* [WHAT NEEDS TO BE DONE]:
Leaving the images out, output each entry below exactly.

* [GIVEN ENTRIES]:
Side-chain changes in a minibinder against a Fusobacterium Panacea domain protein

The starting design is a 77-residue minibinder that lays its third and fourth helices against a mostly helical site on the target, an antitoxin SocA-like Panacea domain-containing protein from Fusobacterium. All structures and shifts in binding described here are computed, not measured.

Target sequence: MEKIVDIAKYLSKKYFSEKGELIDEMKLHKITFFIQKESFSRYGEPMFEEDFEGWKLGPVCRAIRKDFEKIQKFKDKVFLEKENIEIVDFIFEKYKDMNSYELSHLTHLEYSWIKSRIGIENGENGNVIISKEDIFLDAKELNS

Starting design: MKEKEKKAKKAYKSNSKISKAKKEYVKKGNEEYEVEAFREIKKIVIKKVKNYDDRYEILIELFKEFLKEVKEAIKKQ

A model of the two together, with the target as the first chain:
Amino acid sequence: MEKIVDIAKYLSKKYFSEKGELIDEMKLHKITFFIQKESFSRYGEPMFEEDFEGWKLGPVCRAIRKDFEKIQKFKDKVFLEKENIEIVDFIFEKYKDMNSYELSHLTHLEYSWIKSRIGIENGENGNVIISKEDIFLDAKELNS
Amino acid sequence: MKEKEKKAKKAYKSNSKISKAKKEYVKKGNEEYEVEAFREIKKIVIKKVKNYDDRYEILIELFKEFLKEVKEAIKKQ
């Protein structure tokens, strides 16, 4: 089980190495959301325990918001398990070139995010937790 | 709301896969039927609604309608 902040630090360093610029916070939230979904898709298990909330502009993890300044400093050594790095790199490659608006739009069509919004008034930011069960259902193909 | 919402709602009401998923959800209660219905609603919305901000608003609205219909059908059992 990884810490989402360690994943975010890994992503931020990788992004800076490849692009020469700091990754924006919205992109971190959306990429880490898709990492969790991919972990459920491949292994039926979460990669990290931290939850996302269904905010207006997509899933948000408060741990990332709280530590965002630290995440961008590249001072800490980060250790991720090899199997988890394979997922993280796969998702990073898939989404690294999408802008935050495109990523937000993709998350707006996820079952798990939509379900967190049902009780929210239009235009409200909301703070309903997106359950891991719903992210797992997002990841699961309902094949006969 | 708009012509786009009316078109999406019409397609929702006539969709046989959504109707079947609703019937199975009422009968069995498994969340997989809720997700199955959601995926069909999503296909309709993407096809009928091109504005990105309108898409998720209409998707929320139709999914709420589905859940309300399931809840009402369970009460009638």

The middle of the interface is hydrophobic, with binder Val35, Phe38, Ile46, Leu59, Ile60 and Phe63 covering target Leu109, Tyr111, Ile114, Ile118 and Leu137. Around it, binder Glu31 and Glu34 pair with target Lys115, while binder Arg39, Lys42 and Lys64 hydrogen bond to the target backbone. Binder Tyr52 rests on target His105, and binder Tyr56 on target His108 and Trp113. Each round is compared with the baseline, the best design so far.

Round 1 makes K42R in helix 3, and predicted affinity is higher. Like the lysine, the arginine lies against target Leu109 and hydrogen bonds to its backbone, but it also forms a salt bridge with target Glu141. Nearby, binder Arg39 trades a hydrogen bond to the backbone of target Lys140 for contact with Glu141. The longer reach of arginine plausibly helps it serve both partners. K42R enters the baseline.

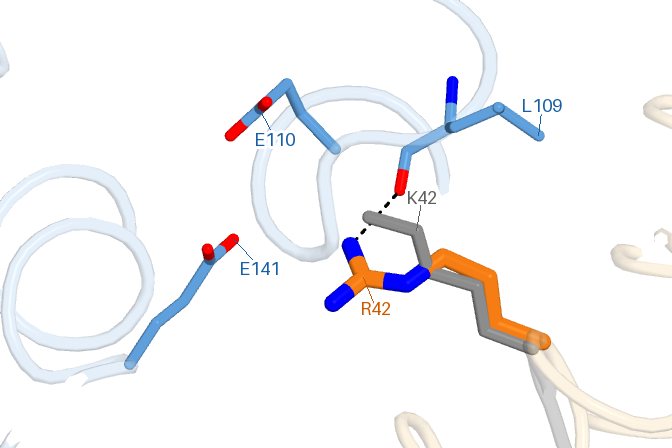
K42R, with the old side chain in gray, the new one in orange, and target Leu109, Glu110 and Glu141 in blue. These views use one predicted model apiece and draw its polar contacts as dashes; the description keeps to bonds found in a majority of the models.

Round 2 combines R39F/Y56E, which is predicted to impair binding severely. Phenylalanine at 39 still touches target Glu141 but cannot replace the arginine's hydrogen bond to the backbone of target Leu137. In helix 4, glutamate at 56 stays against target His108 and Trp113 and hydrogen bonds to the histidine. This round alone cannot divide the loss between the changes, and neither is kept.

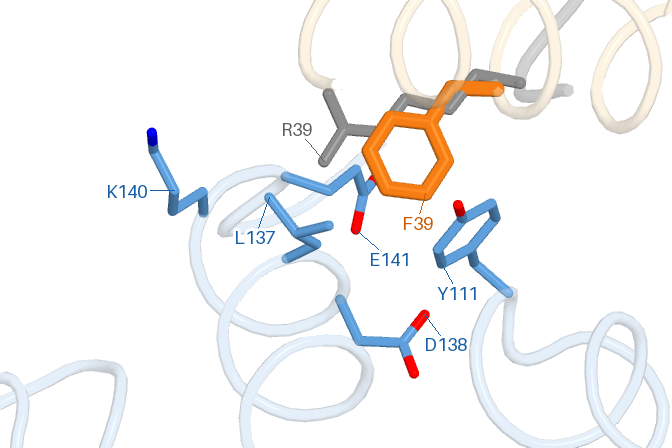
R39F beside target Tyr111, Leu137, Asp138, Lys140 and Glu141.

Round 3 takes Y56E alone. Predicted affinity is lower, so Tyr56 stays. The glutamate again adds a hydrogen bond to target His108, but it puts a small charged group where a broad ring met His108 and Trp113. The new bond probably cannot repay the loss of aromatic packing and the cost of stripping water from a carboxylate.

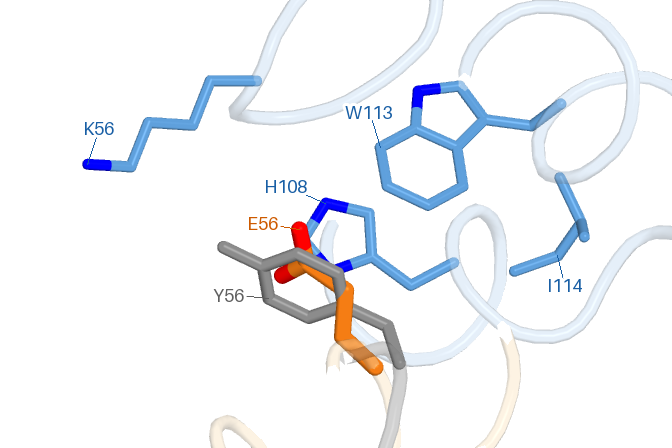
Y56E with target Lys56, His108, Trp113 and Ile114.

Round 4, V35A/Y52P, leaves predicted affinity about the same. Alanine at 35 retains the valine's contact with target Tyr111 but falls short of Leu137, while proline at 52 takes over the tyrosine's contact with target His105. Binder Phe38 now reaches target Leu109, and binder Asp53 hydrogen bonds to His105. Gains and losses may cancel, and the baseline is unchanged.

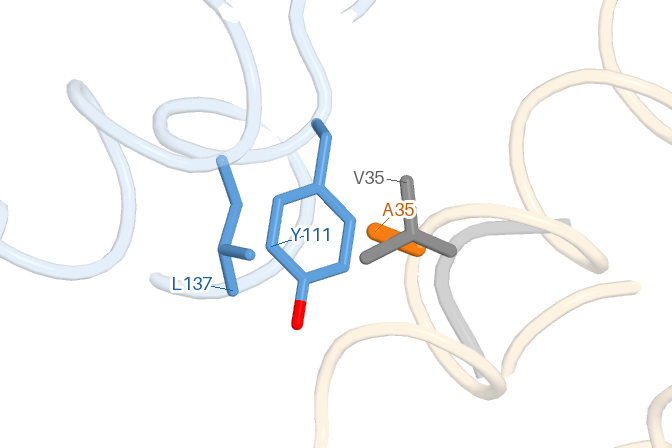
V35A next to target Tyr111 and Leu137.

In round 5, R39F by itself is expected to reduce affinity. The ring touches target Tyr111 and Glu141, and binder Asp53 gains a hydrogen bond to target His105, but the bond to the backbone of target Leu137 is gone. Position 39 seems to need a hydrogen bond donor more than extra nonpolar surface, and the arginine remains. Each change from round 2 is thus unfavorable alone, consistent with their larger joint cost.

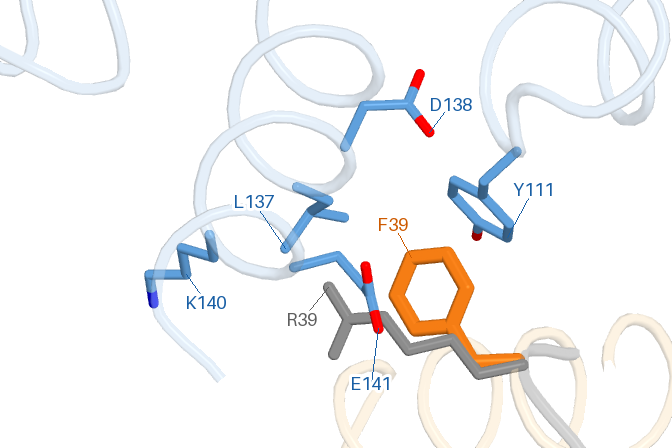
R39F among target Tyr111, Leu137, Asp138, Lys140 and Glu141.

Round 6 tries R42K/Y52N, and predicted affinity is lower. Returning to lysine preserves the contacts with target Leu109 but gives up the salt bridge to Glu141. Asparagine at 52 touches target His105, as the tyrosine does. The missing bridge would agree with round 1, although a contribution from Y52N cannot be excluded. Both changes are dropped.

* [TASK OUTPUT]:
Side-chain changes in a minibinder against a Fusobacterium Panacea domain protein

The starting design is a 77-residue minibinder that lays its third and fourth helices against a mostly helical site on the target, an antitoxin SocA-like Panacea domain-containing protein from Fusobacterium. All structures and shifts in binding described here are computed, not measured.

Target sequence: MEKIVDIAKYLSKKYFSEKGELIDEMKLHKITFFIQKESFSRYGEPMFEEDFEGWKLGPVCRAIRKDFEKIQKFKDKVFLEKENIEIVDFIFEKYKDMNSYELSHLTHLEYSWIKSRIGIENGENGNVIISKEDIFLDAKELNS

Starting design: MKEKEKKAKKAYKSNSKISKAKKEYVKKGNEEYEVEAFREIKKIVIKKVKNYDDRYEILIELFKEFLKEVKEAIKKQ

A model of the two together, with the target as the first chain:
Amino acid sequence: MEKIVDIAKYLSKKYFSEKGELIDEMKLHKITFFIQKESFSRYGEPMFEEDFEGWKLGPVCRAIRKDFEKIQKFKDKVFLEKENIEIVDFIFEKYKDMNSYELSHLTHLEYSWIKSRIGIENGENGNVIISKEDIFLDAKELNS
Amino acid sequence: MKEKEKKAKKAYKSNSKISKAKKEYVKKGNEEYEVEAFREIKKIVIKKVKNYDDRYEILIELFKEFLKEVKEAIKKQ
């Protein structure tokens, strides 16, 4: 089980190495959301325990918001398990070139995010937790 | 709301896969039927609604309608 902040630090360093610029916070939230979904898709298990909330502009993890300044400093050594790095790199490659608006739009069509919004008034930011069960259902193909 | 919402709602009401998923959800209660219905609603919305901000608003609205219909059908059992 990884810490989402360690994943975010890994992503931020990788992004800076490849692009020469700091990754924006919205992109971190959306990429880490898709990492969790991919972990459920491949292994039926979460990669990290931290939850996302269904905010207006997509899933948000408060741990990332709280530590965002630290995440961008590249001072800490980060250790991720090899199997988890394979997922993280796969998702990073898939989404690294999408802008935050495109990523937000993709998350707006996820079952798990939509379900967190049902009780929210239009235009409200909301703070309903997106359950891991719903992210797992997002990841699961309902094949006969 | 708009012509786009009316078109999406019409397609929702006539969709046989959504109707079947609703019937199975009422009968069995498994969340997989809720997700199955959601995926069909999503296909309709993407096809009928091109504005990105309108898409998720209409998707929320139709999914709420589905859940309300399931809840009402369970009460009638």

The middle of the interface is hydrophobic, with binder Val35, Phe38, Ile46, Leu59, Ile60 and Phe63 covering target Leu109, Tyr111, Ile114, Ile118 and Leu137. Around it, binder Glu31 and Glu34 pair with target Lys115, while binder Arg39, Lys42 and Lys64 hydrogen bond to the target backbone. Binder Tyr52 rests on target His105, and binder Tyr56 on target His108 and Trp113. Each round is compared with the baseline, the best design so far.

Round 1 makes K42R in helix 3, and predicted affinity is higher. Like the lysine, the arginine lies against target Leu109 and hydrogen bonds to its backbone, but it also forms a salt bridge with target Glu141. Nearby, binder Arg39 trades a hydrogen bond to the backbone of target Lys140 for contact with Glu141. The longer reach of arginine plausibly helps it serve both partners. K42R enters the baseline.

K42R, with the old side chain in gray, the new one in orange, and target Leu109, Glu110 and Glu141 in blue. These views use one predicted model apiece and draw its polar contacts as dashes; the description keeps to bonds found in a majority of the models.

Round 2 combines R39F/Y56E, which is predicted to impair binding severely. Phenylalanine at 39 still touches target Glu141 but cannot replace the arginine's hydrogen bond to the backbone of target Leu137. In helix 4, glutamate at 56 stays against target His108 and Trp113 and hydrogen bonds to the histidine. This round alone cannot divide the loss between the changes, and neither is kept.

R39F beside target Tyr111, Leu137, Asp138, Lys140 and Glu141.

Round 3 takes Y56E alone. Predicted affinity is lower, so Tyr56 stays. The glutamate again adds a hydrogen bond to target His108, but it puts a small charged group where a broad ring met His108 and Trp113. The new bond probably cannot repay the loss of aromatic packing and the cost of stripping water from a carboxylate.

Y56E with target Lys56, His108, Trp113 and Ile114.

Round 4, V35A/Y52P, leaves predicted affinity about the same. Alanine at 35 retains the valine's contact with target Tyr111 but falls short of Leu137, while proline at 52 takes over the tyrosine's contact with target His105. Binder Phe38 now reaches target Leu109, and binder Asp53 hydrogen bonds to His105. Gains and losses may cancel, and the baseline is unchanged.

V35A next to target Tyr111 and Leu137.

In round 5, R39F by itself is expected to reduce affinity. The ring touches target Tyr111 and Glu141, and binder Asp53 gains a hydrogen bond to target His105, but the bond to the backbone of target Leu137 is gone. Position 39 seems to need a hydrogen bond donor more than extra nonpolar surface, and the arginine remains. Each change from round 2 is thus unfavorable alone, consistent with their larger joint cost.

R39F among target Tyr111, Leu137, Asp138, Lys140 and Glu141.

Round 6 tries R42K/Y52N, and predicted affinity is lower. Returning to lysine preserves the contacts with target Leu109 but gives up the salt bridge to Glu141. Asparagine at 52 touches target His105, as the tyrosine does. The missing bridge would agree with round 1, although a contribution from Y52N cannot be excluded. Both changes are dropped.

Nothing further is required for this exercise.